>>>
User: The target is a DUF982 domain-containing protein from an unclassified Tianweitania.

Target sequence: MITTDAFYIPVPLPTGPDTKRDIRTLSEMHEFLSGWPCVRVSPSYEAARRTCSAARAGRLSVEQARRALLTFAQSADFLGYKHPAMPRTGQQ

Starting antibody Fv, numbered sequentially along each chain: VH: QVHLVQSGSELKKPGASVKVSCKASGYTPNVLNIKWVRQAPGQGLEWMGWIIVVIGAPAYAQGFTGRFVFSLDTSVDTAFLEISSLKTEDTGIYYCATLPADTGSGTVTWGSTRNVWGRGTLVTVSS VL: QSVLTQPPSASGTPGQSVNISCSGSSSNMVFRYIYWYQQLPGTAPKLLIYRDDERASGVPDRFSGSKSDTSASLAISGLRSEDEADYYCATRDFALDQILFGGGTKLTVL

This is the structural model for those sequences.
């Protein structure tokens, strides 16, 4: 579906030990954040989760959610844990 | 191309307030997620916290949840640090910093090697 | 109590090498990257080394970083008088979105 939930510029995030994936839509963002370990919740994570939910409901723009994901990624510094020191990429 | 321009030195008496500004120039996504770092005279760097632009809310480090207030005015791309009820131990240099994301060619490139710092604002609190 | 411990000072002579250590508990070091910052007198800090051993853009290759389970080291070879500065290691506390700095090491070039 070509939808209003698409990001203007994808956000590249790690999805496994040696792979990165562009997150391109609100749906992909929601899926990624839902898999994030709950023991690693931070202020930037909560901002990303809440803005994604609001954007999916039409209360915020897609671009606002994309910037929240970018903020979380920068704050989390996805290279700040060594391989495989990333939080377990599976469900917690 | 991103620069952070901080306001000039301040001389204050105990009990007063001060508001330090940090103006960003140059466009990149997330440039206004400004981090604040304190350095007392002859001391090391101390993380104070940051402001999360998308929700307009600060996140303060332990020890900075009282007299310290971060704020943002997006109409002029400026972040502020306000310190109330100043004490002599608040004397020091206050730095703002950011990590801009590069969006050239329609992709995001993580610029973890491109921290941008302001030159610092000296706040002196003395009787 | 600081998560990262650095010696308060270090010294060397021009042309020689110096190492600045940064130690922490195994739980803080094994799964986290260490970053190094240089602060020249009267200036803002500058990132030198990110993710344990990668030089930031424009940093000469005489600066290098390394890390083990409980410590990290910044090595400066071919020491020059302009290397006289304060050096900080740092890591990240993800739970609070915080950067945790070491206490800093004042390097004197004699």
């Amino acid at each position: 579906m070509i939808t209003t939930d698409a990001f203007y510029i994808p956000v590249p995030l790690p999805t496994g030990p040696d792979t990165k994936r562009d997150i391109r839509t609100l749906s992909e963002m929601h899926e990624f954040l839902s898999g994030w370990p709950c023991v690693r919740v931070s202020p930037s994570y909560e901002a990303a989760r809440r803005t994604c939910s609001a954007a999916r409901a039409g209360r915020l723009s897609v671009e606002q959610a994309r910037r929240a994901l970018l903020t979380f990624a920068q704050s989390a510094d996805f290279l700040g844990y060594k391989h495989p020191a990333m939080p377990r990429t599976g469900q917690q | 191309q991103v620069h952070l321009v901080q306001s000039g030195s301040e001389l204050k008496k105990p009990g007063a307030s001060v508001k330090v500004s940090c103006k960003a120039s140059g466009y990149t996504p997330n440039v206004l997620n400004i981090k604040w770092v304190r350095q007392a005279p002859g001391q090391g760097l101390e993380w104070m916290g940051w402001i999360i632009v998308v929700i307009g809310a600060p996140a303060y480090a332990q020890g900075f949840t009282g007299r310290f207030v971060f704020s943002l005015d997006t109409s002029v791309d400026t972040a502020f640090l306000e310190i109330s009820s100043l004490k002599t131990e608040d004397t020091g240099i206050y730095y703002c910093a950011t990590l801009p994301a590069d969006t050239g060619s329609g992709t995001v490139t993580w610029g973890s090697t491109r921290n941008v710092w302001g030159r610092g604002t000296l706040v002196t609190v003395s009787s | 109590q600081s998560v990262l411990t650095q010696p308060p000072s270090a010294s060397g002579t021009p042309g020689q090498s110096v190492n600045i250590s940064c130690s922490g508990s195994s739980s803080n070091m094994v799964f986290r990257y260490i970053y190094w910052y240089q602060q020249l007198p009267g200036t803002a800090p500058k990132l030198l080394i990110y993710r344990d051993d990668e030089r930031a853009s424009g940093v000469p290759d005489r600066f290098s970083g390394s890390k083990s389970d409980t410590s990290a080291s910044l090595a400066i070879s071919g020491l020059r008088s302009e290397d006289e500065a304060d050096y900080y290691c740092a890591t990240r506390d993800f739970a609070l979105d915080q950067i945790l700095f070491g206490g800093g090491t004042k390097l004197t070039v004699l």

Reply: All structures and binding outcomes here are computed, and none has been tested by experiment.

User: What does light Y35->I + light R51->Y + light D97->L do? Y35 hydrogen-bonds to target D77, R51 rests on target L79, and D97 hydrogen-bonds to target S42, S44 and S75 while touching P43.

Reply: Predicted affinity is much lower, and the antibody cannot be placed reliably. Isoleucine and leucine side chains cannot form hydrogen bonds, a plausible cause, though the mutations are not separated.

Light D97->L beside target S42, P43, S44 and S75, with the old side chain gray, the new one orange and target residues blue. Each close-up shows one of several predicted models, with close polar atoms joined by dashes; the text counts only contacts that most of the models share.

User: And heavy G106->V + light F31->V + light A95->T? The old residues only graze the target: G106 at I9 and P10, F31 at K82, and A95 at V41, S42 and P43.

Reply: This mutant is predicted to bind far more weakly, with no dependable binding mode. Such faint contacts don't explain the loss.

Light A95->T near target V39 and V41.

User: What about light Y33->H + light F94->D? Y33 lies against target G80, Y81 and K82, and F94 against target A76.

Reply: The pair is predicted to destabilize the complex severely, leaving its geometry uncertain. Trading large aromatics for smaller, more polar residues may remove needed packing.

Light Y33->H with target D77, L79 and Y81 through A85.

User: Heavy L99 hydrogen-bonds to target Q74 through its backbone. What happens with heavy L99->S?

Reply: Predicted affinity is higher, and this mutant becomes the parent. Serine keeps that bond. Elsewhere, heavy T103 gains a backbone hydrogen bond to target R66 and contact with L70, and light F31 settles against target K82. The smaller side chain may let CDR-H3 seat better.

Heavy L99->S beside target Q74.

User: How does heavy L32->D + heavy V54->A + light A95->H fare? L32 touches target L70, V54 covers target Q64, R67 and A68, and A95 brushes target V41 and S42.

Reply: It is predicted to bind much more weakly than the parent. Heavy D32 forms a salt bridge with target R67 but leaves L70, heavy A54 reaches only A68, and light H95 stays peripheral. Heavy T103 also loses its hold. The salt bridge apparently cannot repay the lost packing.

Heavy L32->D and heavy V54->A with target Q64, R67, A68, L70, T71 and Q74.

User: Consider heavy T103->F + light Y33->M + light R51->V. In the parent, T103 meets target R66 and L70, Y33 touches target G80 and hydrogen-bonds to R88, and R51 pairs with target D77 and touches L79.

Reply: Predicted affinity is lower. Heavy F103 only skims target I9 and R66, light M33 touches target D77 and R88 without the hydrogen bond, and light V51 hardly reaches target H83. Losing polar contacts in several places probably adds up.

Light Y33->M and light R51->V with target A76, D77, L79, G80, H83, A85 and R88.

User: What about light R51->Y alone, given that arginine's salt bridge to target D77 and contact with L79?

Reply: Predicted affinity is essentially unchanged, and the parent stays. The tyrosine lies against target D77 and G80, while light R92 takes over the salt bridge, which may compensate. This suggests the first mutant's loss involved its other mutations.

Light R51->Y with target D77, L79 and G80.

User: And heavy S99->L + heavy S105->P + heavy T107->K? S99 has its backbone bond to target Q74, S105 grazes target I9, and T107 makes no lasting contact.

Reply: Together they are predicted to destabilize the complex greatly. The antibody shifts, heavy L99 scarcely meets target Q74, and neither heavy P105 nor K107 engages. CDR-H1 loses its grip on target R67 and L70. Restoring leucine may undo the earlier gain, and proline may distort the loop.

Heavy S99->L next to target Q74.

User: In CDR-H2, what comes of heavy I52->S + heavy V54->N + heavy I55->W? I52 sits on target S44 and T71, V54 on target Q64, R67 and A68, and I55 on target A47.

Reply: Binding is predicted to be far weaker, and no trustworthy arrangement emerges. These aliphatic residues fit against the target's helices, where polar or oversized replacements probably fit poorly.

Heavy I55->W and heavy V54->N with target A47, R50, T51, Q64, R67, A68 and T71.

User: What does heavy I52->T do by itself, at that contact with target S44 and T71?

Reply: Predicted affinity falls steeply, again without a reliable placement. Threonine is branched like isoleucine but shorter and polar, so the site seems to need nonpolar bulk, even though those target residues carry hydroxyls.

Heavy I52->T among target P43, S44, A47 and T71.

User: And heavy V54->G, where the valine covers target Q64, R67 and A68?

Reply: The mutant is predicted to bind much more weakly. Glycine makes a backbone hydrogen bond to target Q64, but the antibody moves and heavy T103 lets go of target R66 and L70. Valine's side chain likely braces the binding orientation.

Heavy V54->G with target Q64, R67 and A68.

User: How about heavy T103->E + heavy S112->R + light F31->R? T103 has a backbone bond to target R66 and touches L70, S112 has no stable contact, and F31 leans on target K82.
<<<
>>>
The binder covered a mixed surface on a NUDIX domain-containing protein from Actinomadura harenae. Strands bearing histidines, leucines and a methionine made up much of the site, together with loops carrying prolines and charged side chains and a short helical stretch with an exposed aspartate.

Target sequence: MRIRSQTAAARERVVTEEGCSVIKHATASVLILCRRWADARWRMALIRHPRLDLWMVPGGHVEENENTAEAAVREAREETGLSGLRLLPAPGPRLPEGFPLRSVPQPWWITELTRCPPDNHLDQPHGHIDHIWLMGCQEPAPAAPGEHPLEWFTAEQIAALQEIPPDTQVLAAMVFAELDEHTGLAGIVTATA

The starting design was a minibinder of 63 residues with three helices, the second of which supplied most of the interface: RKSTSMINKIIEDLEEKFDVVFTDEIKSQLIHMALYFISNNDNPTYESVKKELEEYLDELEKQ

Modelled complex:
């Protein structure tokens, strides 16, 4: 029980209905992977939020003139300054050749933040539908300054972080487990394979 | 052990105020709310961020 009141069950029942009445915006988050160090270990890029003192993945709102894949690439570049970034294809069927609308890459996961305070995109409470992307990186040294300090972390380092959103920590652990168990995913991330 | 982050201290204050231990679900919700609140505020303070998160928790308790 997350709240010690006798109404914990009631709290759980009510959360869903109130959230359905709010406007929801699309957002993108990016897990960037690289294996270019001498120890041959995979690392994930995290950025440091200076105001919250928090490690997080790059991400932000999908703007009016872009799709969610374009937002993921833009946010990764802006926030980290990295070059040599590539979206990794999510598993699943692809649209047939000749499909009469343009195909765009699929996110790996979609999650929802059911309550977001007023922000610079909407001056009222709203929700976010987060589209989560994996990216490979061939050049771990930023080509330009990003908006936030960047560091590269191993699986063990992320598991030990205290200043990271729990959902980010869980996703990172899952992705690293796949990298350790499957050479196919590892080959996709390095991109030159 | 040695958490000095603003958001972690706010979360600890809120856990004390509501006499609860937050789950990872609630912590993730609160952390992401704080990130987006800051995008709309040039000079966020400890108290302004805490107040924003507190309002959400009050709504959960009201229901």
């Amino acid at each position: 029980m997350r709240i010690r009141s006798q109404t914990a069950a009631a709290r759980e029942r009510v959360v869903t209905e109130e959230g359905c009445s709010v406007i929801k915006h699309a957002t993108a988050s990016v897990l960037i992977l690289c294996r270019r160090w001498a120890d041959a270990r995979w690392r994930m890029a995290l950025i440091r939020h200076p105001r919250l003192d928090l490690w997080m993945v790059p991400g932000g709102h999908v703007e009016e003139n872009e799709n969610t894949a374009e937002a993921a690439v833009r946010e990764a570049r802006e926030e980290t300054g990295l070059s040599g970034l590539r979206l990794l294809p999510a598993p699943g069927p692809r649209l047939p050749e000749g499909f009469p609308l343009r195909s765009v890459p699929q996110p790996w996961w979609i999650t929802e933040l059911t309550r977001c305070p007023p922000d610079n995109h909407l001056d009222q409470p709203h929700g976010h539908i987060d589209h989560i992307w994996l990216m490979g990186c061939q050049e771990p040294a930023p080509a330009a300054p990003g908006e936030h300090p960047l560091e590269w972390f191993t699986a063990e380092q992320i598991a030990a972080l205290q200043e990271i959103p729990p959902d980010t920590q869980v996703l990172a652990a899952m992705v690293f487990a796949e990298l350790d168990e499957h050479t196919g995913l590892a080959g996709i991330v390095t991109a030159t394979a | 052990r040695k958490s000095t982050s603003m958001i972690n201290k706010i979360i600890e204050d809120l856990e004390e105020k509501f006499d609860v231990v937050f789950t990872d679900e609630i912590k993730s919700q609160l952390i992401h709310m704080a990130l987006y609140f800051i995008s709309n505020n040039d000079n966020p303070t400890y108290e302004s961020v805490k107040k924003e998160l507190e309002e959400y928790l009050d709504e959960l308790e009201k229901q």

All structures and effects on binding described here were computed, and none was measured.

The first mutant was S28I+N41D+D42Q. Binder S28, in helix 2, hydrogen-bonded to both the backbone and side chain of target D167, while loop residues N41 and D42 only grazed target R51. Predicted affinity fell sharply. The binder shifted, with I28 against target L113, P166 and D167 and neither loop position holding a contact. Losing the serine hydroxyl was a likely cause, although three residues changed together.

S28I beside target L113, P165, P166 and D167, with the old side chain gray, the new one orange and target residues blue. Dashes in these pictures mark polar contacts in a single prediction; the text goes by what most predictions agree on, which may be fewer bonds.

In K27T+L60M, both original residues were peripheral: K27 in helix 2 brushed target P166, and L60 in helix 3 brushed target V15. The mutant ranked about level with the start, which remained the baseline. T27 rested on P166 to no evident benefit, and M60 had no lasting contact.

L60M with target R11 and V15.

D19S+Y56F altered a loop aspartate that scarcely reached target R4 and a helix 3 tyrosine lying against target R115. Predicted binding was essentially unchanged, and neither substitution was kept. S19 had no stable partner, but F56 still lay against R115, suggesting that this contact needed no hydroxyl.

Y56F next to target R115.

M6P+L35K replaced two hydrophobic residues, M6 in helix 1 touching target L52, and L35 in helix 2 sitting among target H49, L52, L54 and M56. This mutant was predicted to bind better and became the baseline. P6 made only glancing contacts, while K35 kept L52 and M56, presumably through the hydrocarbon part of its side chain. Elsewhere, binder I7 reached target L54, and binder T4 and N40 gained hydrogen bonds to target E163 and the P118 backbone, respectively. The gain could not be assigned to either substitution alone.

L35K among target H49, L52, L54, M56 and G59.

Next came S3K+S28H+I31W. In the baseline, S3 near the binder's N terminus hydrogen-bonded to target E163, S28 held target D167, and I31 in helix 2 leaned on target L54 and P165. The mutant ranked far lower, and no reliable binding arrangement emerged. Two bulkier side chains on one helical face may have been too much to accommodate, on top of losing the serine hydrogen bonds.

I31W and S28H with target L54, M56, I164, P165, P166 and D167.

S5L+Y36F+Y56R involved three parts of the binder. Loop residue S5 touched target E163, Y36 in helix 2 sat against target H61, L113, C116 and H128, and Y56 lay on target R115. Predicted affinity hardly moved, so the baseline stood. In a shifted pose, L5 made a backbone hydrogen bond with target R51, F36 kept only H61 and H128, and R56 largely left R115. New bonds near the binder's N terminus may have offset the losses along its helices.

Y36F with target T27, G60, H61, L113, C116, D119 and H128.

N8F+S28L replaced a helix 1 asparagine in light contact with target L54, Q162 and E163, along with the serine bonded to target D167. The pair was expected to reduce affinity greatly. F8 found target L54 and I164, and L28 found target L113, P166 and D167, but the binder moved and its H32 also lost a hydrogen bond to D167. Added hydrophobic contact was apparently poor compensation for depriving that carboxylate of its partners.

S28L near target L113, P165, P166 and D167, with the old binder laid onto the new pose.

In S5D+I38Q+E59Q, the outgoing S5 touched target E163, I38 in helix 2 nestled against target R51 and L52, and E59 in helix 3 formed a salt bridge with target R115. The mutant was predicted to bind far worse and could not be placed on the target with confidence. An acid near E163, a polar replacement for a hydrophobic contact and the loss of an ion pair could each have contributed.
<<<
*EXERCISE BRIEF*: Wherever the string "shifted" occurs in the records, copy the line it is in.

*RESULT OF THE EXERCISE*:
The first mutant was S28I+N41D+D42Q. Binder S28, in helix 2, hydrogen-bonded to both the backbone and side chain of target D167, while loop residues N41 and D42 only grazed target R51. Predicted affinity fell sharply. The binder shifted, with I28 against target L113, P166 and D167 and neither loop position holding a contact. Losing the serine hydroxyl was a likely cause, although three residues changed together.
S5L+Y36F+Y56R involved three parts of the binder. Loop residue S5 touched target E163, Y36 in helix 2 sat against target H61, L113, C116 and H128, and Y56 lay on target R115. Predicted affinity hardly moved, so the baseline stood. In a shifted pose, L5 made a backbone hydrogen bond with target R51, F36 kept only H61 and H128, and R56 largely left R115. New bonds near the binder's N terminus may have offset the losses along its helices.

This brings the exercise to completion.